M119 and Gallein have been used in a similar way in the past to target the receptor desensitization process that occurs in other conditions, such as chronic pain. For example, Smrcka and his collaborator Jean Bidlack, Ph.D., professor of Pharmacology and Physiology at the Medical Center, have shown M119 can reverse the desensitization of opiate receptors, which in turn increases the efficacy of painkillers such as morphine. M119 and Gallein are not known drugs; they are compounds that act as dyes, or stains, and were previously not known to have any therapeutic activity.

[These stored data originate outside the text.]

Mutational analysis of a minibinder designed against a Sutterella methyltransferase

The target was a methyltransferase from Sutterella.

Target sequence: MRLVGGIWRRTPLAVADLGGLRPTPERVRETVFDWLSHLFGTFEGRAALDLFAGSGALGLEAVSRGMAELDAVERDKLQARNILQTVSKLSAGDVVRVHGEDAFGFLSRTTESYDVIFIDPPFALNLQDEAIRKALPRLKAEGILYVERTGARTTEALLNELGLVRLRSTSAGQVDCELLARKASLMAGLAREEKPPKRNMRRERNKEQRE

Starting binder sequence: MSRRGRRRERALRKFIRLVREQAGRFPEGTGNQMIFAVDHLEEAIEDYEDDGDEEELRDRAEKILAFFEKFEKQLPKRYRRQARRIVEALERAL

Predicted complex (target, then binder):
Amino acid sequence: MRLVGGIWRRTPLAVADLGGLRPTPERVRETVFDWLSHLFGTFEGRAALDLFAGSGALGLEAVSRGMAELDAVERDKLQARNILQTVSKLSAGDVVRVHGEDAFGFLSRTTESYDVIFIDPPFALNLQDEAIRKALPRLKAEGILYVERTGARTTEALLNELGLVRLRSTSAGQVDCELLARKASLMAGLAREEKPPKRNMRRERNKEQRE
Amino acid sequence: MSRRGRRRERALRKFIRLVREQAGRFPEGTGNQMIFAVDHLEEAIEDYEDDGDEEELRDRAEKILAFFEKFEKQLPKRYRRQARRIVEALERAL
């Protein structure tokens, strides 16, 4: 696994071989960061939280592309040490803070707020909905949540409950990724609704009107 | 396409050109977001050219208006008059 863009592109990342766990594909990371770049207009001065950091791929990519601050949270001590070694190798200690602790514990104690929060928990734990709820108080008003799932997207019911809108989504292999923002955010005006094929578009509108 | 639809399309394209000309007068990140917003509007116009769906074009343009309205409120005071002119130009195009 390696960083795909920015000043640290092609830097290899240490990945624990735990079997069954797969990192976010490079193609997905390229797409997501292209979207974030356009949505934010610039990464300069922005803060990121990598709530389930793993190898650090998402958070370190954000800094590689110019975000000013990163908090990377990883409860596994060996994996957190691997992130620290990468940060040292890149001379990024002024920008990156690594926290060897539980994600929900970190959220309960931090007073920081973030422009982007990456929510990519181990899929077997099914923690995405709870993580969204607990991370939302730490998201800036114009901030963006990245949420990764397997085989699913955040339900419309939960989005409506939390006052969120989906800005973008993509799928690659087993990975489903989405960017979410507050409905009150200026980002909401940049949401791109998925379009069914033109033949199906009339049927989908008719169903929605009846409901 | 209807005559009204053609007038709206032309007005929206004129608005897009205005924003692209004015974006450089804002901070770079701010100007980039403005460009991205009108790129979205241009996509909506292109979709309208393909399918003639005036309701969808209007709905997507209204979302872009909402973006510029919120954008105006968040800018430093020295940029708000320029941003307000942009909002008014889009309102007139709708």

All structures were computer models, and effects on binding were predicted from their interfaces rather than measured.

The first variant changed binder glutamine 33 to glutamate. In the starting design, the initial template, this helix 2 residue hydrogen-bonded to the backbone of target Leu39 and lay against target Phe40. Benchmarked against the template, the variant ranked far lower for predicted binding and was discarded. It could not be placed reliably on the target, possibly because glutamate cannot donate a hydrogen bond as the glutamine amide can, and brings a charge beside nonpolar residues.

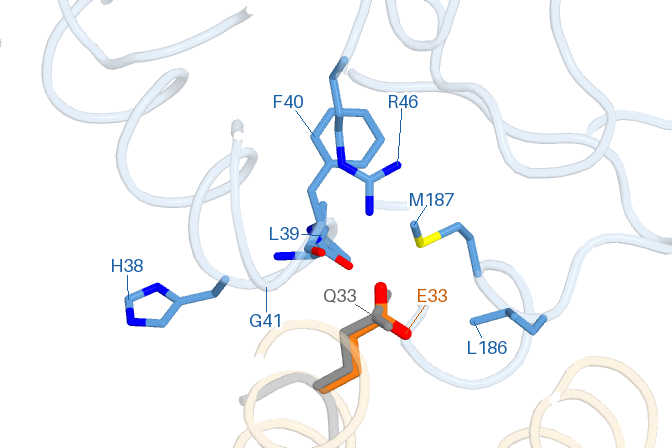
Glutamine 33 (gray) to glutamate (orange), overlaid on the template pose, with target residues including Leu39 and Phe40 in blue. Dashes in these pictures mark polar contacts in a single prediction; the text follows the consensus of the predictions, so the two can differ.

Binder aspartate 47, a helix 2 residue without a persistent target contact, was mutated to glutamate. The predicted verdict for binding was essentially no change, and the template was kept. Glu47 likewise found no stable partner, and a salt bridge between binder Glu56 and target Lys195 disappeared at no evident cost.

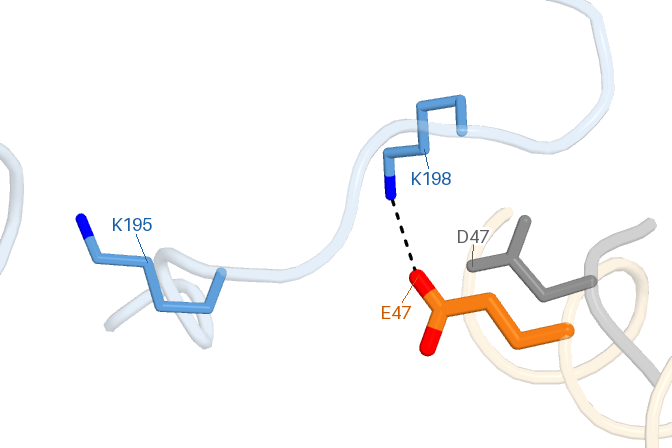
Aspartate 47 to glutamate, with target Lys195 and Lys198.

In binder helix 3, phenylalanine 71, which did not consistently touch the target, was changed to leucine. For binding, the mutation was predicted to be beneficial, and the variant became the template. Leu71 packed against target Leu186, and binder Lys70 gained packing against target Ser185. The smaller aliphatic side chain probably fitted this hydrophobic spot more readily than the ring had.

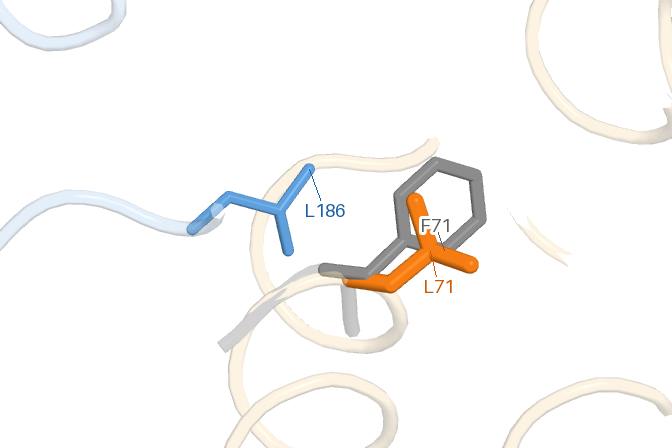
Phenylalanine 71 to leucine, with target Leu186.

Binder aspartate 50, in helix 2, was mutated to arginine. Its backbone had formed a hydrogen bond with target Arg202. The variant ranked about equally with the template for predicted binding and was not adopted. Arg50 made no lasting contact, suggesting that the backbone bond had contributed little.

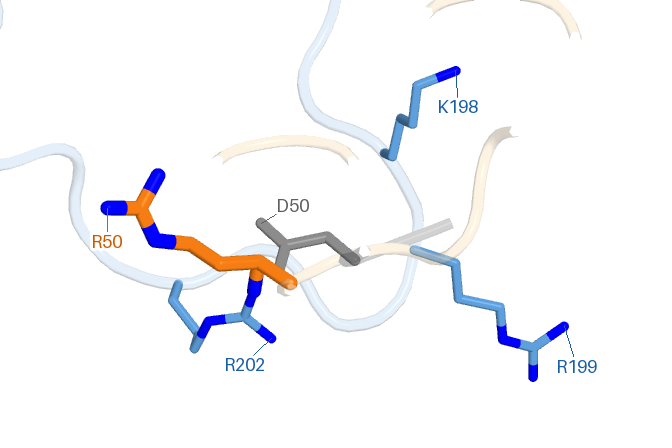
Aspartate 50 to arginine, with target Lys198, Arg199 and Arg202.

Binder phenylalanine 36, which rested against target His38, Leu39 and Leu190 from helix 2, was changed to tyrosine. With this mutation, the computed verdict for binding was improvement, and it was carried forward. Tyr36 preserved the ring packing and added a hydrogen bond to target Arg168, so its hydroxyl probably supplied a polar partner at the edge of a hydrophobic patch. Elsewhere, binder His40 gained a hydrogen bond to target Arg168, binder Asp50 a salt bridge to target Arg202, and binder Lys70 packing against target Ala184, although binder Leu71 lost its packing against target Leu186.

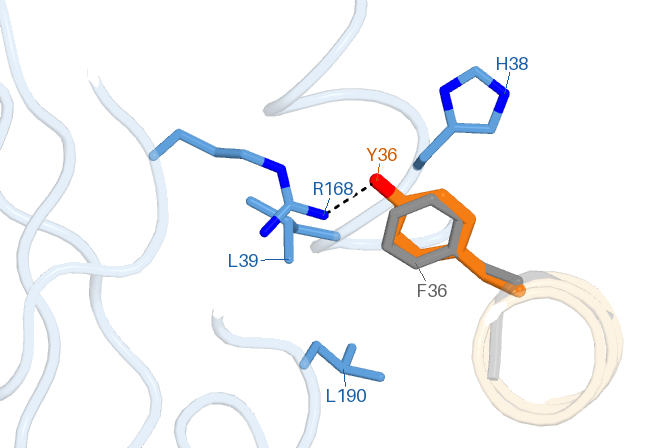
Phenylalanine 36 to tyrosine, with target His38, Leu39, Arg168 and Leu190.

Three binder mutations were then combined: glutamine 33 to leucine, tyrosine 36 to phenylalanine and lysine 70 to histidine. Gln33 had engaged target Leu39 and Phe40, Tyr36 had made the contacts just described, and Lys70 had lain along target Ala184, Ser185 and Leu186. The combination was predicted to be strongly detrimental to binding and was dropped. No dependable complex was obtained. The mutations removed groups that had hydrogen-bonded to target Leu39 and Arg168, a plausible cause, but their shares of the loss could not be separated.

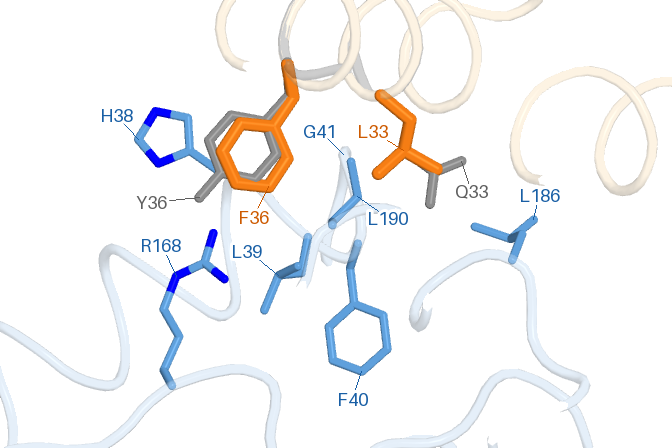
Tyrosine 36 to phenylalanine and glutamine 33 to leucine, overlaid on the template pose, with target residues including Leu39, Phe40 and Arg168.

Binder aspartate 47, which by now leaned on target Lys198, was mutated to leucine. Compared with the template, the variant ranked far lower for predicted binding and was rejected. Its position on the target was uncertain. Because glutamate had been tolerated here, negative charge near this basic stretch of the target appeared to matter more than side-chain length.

This research addresses a health problem that affects nearly 6 million Americans. The result of underlying problems like coronary artery disease, high blood pressure or heart attack damage, heart failure is the gradual loss of the heart’s ability to pump with enough force to meet the body’s need for blood. Half of patients will not live five years past the day they are diagnosed. The best treatment for a severe heart failure patient is a transplant, but with just over 2,000 transplants done each year and more than 3,000 people on the waiting list at any given time, research like this is needed to find new options for patients.
The current research was funded by the National Heart, Lung and Blood Institute (NHLBI) and the Institute for General Medicine at the National Institutes of Health and the University of Rochester Medical Center. Blaxall’s lab recently received additional funding from the NHLBI to compare the newly identified compounds to current standard therapies for heart failure in human-like mouse models. Blaxall, Smrcka and their team are seeking partnerships to further develop these compounds.
In addition to Blaxall and Smrcka, the following individuals from the University of Rochester Medical Center contributed to this research: Liam Casey, Ph.D., post-doctoral associate and co-first author of the study; Andrew Pistner, medical student and co-first author; post-doctoral associates Stephen Belmonte, Ph.D., and Alessandra Matavel, Ph.D.; Dmitriy Migdalovich, medical student; Olga Stolpnik and Frances Nwakanma, graduate students; Gabriel Vorobiof, M.D., cardiology fellow; Olga Dunaevsky, technician; and Coeli Lopes, Ph.D., assistant professor in the Aab Cardiovascular Research Institute.